We employed the [ 14C]2-deoxyglucose method in order to map local brain metabolic activity of rats administered 1, 5, or 20 mg/kg of clozapine, or 0.5 mg/kg of haloperidol, as compared to saline. Clozapine produced a dose-dependent reduction of glucose utilization. At the dose of 1 mg/kg, the effects were limited to limbic areas. An additional number of structures were significantly affected following administration of 5 mg/kg (the whole hippocampal formation and septal area, and cortical limbic areas). The dose of 20 mg/kg markedly reduced glucose utilization in most of the areas examined.

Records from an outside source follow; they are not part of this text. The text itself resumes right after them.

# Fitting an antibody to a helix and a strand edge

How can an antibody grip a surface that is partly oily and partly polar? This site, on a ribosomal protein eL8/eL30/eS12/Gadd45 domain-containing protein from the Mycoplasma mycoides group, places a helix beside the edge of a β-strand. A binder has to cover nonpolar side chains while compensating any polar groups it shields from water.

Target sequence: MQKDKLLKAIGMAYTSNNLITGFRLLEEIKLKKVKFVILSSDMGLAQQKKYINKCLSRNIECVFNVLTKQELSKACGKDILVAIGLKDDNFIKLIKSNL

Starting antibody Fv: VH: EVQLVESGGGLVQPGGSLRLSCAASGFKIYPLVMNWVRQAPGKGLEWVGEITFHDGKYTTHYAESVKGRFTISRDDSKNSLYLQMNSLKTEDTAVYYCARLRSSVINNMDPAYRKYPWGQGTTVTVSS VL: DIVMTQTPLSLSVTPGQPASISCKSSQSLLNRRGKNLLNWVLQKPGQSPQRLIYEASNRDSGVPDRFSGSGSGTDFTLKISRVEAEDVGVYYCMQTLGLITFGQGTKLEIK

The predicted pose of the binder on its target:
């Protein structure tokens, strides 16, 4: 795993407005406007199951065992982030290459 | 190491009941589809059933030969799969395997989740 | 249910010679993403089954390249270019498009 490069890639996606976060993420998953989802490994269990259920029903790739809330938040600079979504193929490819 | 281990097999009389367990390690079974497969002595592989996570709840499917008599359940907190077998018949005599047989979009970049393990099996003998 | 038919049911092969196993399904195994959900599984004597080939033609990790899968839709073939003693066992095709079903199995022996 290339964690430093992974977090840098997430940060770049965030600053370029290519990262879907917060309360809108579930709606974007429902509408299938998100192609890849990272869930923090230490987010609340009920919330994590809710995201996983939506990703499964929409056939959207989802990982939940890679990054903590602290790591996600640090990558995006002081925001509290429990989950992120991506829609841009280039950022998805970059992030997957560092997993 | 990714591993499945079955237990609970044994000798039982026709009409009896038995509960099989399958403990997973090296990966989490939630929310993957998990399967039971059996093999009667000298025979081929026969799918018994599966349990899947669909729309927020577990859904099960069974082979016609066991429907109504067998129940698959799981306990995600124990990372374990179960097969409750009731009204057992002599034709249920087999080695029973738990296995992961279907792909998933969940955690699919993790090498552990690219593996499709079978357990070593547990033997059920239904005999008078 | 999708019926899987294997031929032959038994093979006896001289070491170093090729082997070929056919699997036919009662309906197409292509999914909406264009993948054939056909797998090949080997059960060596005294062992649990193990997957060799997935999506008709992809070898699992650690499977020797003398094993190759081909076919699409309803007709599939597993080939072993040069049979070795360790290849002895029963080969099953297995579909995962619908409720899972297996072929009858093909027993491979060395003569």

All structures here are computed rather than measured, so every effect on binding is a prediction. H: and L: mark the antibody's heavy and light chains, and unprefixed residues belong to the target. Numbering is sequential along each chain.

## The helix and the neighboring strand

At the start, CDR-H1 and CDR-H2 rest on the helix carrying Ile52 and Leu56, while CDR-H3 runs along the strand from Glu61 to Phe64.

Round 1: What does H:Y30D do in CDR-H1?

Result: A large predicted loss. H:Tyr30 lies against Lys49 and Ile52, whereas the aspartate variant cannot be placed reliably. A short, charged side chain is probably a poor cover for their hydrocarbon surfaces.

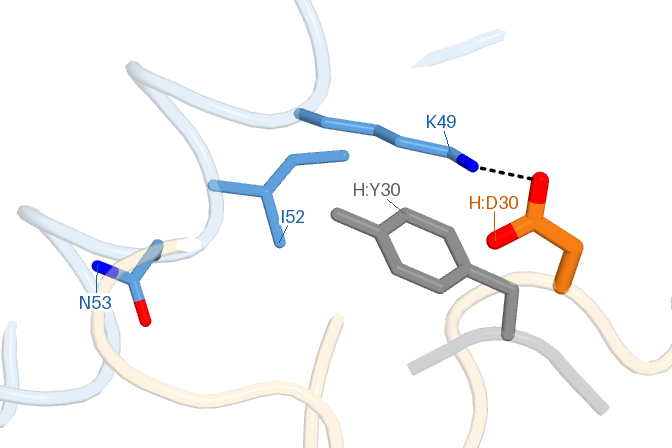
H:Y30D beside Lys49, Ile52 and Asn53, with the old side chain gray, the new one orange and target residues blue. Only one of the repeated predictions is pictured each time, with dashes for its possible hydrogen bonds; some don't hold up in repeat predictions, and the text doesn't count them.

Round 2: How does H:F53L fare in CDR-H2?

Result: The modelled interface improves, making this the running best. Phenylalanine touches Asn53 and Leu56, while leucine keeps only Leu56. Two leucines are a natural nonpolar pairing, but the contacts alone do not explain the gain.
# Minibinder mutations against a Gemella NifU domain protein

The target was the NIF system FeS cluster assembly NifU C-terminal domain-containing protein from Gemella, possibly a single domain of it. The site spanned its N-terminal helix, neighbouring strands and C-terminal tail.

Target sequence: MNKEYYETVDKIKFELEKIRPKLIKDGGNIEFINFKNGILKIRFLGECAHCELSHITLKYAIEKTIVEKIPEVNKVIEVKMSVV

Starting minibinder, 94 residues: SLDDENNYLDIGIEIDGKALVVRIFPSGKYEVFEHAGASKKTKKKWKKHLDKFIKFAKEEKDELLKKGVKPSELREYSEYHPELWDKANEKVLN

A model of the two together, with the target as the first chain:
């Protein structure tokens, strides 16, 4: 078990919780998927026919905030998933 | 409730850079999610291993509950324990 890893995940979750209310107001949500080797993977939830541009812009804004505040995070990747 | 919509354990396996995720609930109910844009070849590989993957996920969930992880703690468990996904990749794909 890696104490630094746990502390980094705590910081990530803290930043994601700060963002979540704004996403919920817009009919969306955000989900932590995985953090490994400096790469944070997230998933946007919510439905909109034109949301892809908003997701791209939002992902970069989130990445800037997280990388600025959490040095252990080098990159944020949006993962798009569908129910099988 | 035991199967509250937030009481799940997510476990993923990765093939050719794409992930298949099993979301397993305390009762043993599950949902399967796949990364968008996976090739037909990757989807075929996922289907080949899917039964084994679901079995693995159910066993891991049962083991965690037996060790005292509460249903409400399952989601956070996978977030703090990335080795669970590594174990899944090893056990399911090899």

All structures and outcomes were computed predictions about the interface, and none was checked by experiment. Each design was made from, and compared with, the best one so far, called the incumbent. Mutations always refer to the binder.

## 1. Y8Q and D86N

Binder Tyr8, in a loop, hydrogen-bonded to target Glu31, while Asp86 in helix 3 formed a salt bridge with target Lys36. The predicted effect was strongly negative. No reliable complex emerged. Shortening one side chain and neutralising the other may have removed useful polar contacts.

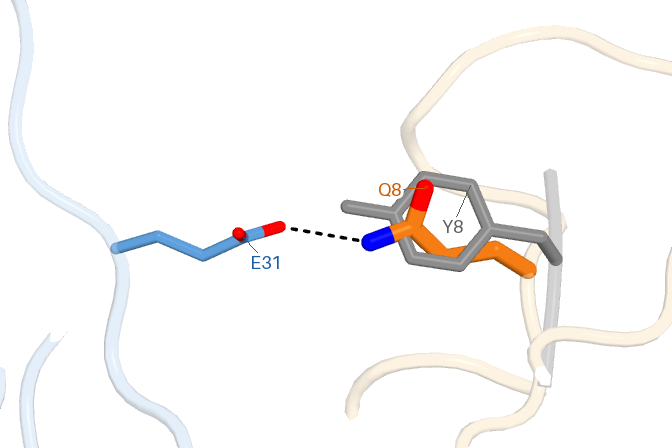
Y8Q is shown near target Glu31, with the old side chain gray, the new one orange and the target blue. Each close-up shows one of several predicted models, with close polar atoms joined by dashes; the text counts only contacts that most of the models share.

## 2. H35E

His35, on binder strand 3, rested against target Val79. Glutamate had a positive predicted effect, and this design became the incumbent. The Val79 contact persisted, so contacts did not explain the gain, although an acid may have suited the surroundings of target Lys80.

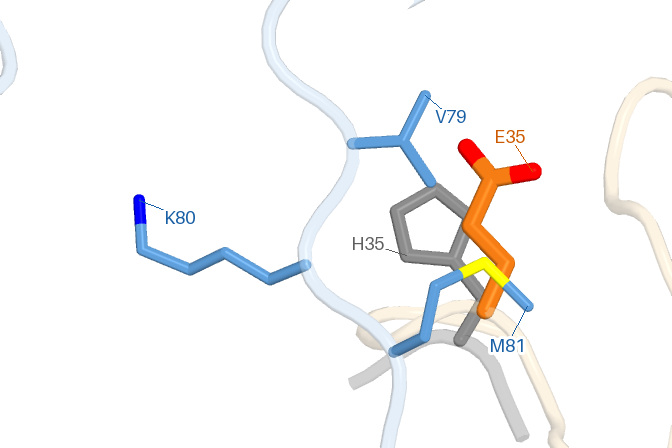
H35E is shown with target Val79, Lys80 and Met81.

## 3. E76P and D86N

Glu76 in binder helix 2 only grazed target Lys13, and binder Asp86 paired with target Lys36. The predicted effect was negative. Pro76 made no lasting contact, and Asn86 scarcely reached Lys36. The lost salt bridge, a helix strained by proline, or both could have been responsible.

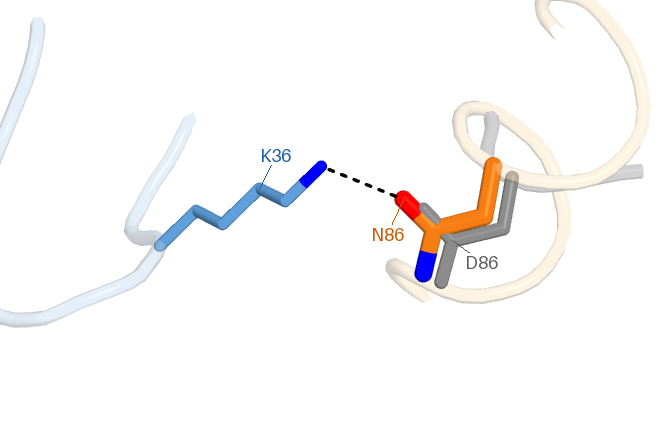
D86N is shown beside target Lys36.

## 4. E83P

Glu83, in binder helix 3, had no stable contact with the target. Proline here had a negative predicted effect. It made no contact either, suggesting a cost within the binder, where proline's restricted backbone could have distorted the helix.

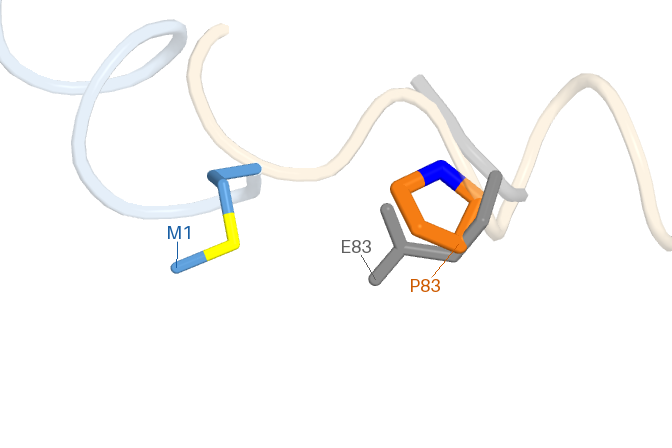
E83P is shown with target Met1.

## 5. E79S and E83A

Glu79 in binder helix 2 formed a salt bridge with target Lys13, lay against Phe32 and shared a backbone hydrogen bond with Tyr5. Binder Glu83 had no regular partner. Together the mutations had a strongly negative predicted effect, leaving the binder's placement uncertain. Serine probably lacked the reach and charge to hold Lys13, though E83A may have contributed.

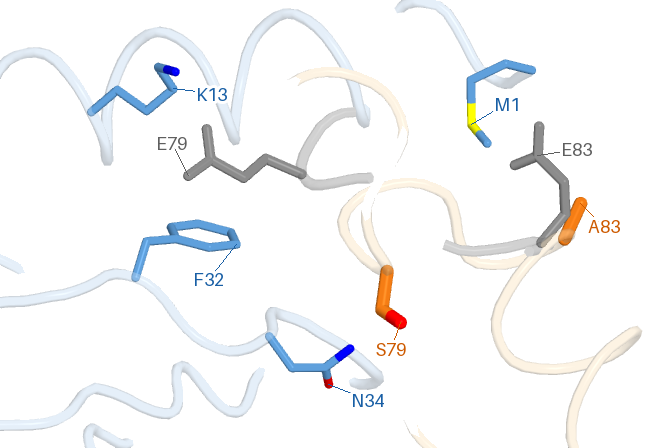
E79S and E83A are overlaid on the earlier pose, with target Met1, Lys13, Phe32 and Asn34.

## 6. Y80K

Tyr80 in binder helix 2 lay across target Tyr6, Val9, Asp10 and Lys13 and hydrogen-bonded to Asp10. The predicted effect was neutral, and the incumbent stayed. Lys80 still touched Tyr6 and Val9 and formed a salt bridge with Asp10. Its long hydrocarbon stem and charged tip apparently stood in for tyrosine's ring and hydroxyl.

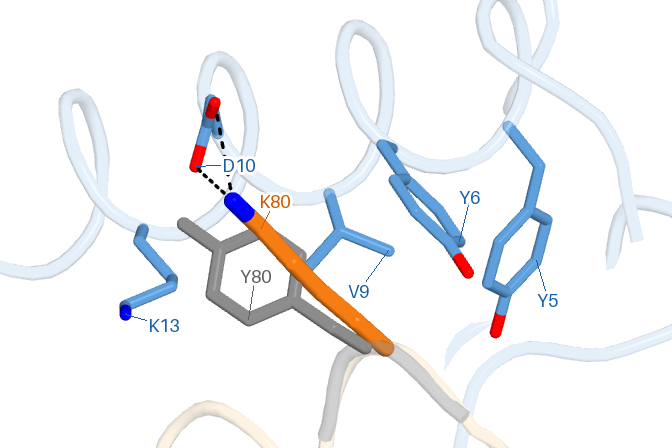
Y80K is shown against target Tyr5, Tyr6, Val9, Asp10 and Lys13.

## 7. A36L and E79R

Haloperidol (0.5 mg/kg) reduced glucose utilization of the orbital cortex, hippocampal formation and septal area, globus pallidus, amygdala, ventral thalamus, and substantia nigra reticulata. The results show that acute administration of clozapine or haloperidol are associated with different distribution patterns of altered cerebral energy metabolism. Clozapine differently from haloperidol, reduces energy metabolism of the nucleus accumbens and other limbic areas. Haloperidol, but not clozapine (1 or 5 mg/kg), affects the substantia nigra reticulata.